In order to obtain more information about the mechanism of action, the effect of HC in vitro on the COX-2 activities was investigated using mouse macrophages. Inhibition of prostaglandin synthesis by direct interference with the cyclooxygenase enzymes is a common mechanism of NSAIDs. Since HC appeared to have actions similar to those of NSAIDs, we hypothesized that the specific COX-2 inhibitor NS398 might affect PGE2 production and release in LPS-induced mouse peritoneal macrophages in a manner similar to HC. As shown in Fig. 1C, NS398 significantly inhibited endogenous PGE2 production and release in mouse peritoneal macrophages exposed to LPS, similar to that observed in response to HC treatment.

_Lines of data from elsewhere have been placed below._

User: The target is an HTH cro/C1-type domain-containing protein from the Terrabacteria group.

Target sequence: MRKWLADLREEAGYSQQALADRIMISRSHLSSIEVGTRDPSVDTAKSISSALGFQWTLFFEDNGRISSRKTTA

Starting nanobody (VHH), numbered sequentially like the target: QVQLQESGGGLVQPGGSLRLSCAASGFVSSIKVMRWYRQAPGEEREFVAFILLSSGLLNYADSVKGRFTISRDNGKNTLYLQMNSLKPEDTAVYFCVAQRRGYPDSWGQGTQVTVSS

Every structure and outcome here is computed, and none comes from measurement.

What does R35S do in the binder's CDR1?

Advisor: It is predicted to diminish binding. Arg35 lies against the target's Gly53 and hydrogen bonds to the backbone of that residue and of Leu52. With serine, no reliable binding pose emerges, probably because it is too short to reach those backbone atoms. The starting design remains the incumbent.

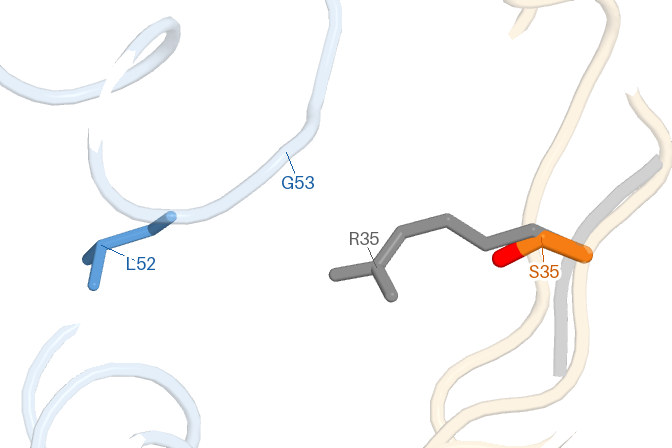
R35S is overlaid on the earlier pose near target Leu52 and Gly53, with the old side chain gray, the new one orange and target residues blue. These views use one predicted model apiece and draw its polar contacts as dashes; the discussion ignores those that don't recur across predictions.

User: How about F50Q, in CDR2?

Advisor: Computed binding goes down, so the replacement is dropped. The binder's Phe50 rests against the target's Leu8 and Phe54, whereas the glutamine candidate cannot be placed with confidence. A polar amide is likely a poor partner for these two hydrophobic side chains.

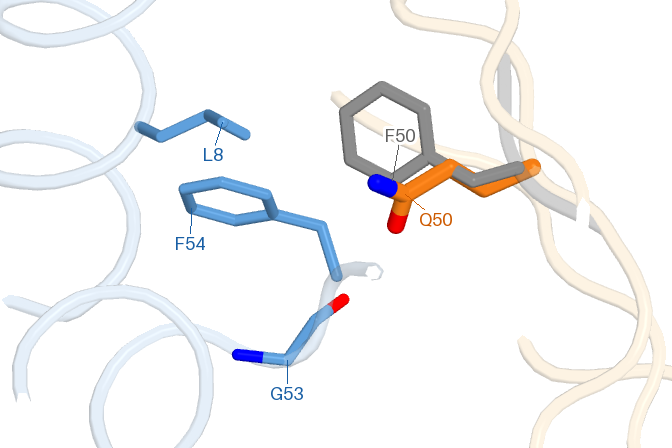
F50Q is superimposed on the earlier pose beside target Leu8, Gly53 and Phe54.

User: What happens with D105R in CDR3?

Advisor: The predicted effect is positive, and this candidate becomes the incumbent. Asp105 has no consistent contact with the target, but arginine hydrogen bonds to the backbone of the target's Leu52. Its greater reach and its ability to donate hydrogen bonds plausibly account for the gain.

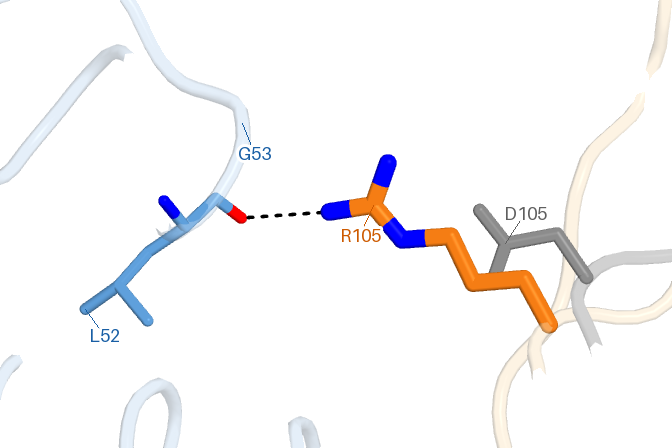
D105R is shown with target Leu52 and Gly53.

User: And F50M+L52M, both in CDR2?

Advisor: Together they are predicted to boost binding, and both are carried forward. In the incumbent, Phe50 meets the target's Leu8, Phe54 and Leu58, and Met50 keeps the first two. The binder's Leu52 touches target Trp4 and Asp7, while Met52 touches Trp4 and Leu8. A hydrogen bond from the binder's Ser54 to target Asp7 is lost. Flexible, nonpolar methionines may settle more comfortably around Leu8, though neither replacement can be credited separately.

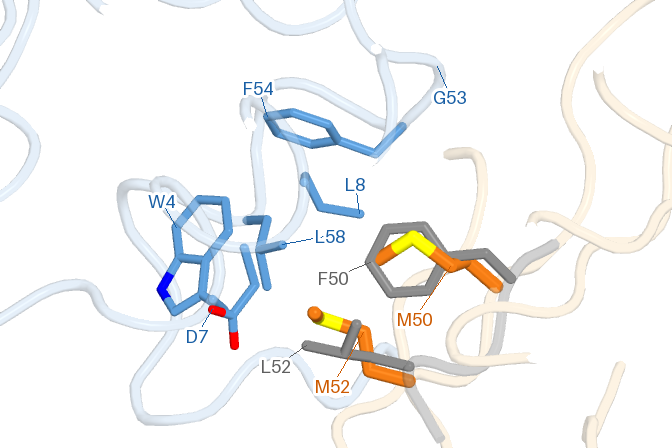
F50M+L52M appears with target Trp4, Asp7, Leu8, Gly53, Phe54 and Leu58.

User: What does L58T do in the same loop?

The decrease in PGE2 levels after HC treatment corresponded with the decrease in COX-2 mRNA and protein expressions; however, NS398 also reduced mRNA COX-2 levels (Fig. 2B) and COX-2 protein expression ((Fig. 2A) to similar extents as seen with HC. The results of this study partially reinforce the hypothesis that anti-inflammatory effects of HC are related with the inhibition of COX-2 activity, which is frequently enhanced during inflammatory processes (De Leval et al., 2002).

In conclusion, we have demonstrated that the modulation of COX-2 is a possible pathway through which HC may function to prevent various inflammatory responses.